Trans-Saharan caravans probably also exchanged pathogens between West Africa and the Mediterranean world. The syphilis outbreak of the 1490s, which may have resulted from an import from the Americas, could also represent a mutation of West African yaws. In the reverse direction, some of the crowd and herd diseases of Eurasia may have entered West Africa in the tissues of camel drivers. Rats and fleas may have crossed the Sahara this way too, bringing bubonic plague to the sahel in the great pandemic of the fourteenth century.

These biological exchanges, if indeed they occurred as I suggest, helped shape the history of Eurasia and Africa as surely as the Columbian Exchange.
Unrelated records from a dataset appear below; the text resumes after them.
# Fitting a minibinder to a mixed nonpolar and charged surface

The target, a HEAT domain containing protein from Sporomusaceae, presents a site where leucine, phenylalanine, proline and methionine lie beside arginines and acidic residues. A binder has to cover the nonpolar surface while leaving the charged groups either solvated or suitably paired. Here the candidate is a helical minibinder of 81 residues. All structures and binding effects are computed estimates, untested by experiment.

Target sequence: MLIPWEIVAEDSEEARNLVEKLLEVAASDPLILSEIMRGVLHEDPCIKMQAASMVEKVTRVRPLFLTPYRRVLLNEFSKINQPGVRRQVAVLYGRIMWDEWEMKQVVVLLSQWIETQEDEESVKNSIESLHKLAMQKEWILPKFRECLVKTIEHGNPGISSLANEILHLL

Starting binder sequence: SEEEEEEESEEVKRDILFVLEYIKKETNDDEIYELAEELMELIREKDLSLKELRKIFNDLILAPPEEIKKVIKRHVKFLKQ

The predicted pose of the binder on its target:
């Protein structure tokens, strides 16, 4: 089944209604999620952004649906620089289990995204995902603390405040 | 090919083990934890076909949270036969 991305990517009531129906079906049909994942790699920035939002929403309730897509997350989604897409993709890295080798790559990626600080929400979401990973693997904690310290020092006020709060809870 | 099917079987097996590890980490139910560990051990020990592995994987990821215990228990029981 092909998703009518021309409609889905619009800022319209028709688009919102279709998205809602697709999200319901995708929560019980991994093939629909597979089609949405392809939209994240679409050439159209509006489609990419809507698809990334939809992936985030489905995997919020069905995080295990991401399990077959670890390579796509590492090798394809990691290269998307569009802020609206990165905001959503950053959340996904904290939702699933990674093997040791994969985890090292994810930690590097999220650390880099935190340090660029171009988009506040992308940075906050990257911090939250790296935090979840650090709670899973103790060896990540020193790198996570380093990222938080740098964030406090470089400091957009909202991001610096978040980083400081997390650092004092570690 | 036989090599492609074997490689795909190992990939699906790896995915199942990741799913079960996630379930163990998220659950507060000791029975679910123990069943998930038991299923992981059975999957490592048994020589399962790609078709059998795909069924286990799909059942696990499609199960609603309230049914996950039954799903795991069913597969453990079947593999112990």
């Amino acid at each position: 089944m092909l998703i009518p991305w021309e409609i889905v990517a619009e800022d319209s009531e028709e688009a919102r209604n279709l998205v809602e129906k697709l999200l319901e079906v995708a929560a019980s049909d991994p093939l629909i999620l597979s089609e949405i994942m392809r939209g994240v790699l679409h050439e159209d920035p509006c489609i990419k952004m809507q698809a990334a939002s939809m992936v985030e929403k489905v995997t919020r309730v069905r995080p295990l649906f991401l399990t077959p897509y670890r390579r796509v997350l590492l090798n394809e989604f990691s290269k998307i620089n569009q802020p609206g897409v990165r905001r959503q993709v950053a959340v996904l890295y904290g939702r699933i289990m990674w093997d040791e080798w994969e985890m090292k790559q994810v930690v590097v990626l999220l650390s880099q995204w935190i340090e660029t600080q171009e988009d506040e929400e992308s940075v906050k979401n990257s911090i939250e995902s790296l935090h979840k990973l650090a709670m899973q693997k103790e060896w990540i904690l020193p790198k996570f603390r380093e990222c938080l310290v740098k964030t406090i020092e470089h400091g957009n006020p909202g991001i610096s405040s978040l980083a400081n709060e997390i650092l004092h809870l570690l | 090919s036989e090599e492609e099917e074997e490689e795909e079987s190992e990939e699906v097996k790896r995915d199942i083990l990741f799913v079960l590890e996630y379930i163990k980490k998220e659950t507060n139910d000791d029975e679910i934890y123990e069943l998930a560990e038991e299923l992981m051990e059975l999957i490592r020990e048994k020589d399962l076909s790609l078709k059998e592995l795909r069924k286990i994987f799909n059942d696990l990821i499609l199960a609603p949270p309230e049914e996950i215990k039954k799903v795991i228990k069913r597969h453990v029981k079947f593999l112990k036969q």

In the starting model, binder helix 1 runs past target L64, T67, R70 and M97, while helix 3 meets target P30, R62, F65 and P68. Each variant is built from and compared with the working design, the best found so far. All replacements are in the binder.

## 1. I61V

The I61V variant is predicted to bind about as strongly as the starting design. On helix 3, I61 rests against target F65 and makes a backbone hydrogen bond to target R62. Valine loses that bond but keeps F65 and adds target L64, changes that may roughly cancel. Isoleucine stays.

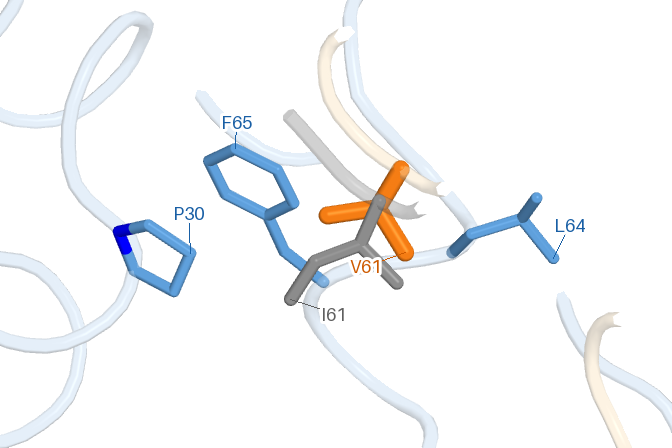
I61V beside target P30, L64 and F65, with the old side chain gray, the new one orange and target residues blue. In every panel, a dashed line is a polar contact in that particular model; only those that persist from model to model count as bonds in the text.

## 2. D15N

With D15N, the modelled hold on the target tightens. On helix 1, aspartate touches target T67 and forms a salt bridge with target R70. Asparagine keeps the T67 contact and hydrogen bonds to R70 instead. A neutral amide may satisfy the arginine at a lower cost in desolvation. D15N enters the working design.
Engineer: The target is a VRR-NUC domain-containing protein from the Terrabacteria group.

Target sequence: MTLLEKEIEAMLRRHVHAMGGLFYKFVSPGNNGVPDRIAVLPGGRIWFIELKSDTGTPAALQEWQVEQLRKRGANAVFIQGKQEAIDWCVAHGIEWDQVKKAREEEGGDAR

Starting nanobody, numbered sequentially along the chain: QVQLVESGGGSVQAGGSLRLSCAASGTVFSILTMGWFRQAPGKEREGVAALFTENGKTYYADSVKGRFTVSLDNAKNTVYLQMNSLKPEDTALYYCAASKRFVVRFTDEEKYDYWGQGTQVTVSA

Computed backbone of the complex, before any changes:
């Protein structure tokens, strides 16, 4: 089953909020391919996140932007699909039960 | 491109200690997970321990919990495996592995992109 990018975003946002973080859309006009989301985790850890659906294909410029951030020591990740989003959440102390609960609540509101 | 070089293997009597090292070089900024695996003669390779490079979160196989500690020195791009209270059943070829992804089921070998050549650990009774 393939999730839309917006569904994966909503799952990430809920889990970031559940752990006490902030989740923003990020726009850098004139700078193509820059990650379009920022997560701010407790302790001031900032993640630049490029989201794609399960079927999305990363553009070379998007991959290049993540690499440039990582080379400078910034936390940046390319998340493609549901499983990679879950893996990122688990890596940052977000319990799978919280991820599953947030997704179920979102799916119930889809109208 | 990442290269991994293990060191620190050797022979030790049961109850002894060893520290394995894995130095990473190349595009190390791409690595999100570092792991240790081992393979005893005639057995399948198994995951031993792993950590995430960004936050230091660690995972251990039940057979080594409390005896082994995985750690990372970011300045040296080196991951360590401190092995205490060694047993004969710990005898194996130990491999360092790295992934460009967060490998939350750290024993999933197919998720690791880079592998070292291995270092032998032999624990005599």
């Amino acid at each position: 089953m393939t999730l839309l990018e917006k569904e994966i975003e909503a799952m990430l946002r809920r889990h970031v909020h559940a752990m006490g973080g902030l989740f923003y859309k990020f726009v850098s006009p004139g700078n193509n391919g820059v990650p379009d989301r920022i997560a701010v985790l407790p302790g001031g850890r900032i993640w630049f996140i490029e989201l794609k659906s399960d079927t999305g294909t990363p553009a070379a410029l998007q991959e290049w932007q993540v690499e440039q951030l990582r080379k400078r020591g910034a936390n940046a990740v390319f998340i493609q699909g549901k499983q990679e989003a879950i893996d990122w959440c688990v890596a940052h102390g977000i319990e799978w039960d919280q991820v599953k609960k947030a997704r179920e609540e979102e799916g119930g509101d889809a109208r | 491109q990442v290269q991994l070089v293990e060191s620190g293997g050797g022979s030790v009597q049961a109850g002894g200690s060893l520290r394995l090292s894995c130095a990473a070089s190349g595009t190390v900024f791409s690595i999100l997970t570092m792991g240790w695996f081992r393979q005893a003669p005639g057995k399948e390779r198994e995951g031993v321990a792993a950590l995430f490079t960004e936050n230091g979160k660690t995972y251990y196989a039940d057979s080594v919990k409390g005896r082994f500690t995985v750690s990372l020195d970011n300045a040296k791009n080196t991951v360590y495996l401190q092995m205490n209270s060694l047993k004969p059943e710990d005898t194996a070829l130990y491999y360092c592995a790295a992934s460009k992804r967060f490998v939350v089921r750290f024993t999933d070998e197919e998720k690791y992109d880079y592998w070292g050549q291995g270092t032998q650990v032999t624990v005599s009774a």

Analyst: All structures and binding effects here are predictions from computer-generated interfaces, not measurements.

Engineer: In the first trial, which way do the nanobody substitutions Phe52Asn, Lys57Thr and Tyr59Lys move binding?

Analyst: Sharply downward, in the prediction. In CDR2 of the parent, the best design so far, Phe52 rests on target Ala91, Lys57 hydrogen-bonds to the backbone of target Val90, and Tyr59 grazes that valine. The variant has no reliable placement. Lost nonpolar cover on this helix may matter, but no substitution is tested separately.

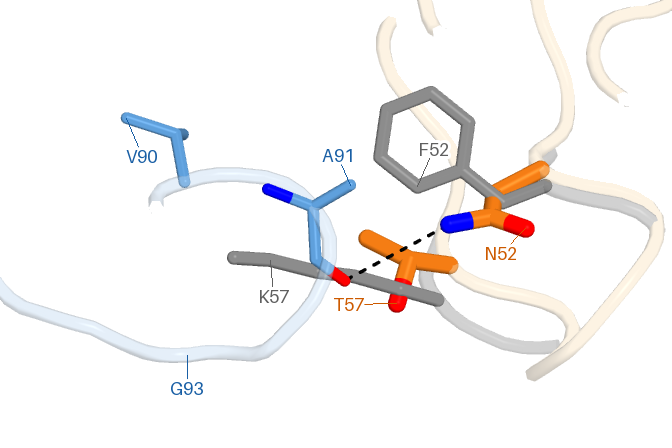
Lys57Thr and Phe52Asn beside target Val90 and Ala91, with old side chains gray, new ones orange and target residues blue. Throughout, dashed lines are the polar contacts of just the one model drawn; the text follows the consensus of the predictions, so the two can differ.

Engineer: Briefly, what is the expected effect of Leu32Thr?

Their impacts were perhaps smaller in scale and, at least at the moment, less well documented than the impacts that Crosby put in the spotlight. But perhaps one day they too will find their Crosby, who will write books that would both please Aldo Leopold's ghost and change someone's vision of history on a damp afternoon.

J. R. MCNEILL     

NOTES

1. A predecessor of sorts was Hans Zinsser's delightful Rats, Lice, and History (1934), a medical doctor's irreverent biography of typhus.

2. E.g. Judith Carney, Black Rice (Cambridge, MA: Harvard University Press, 2001).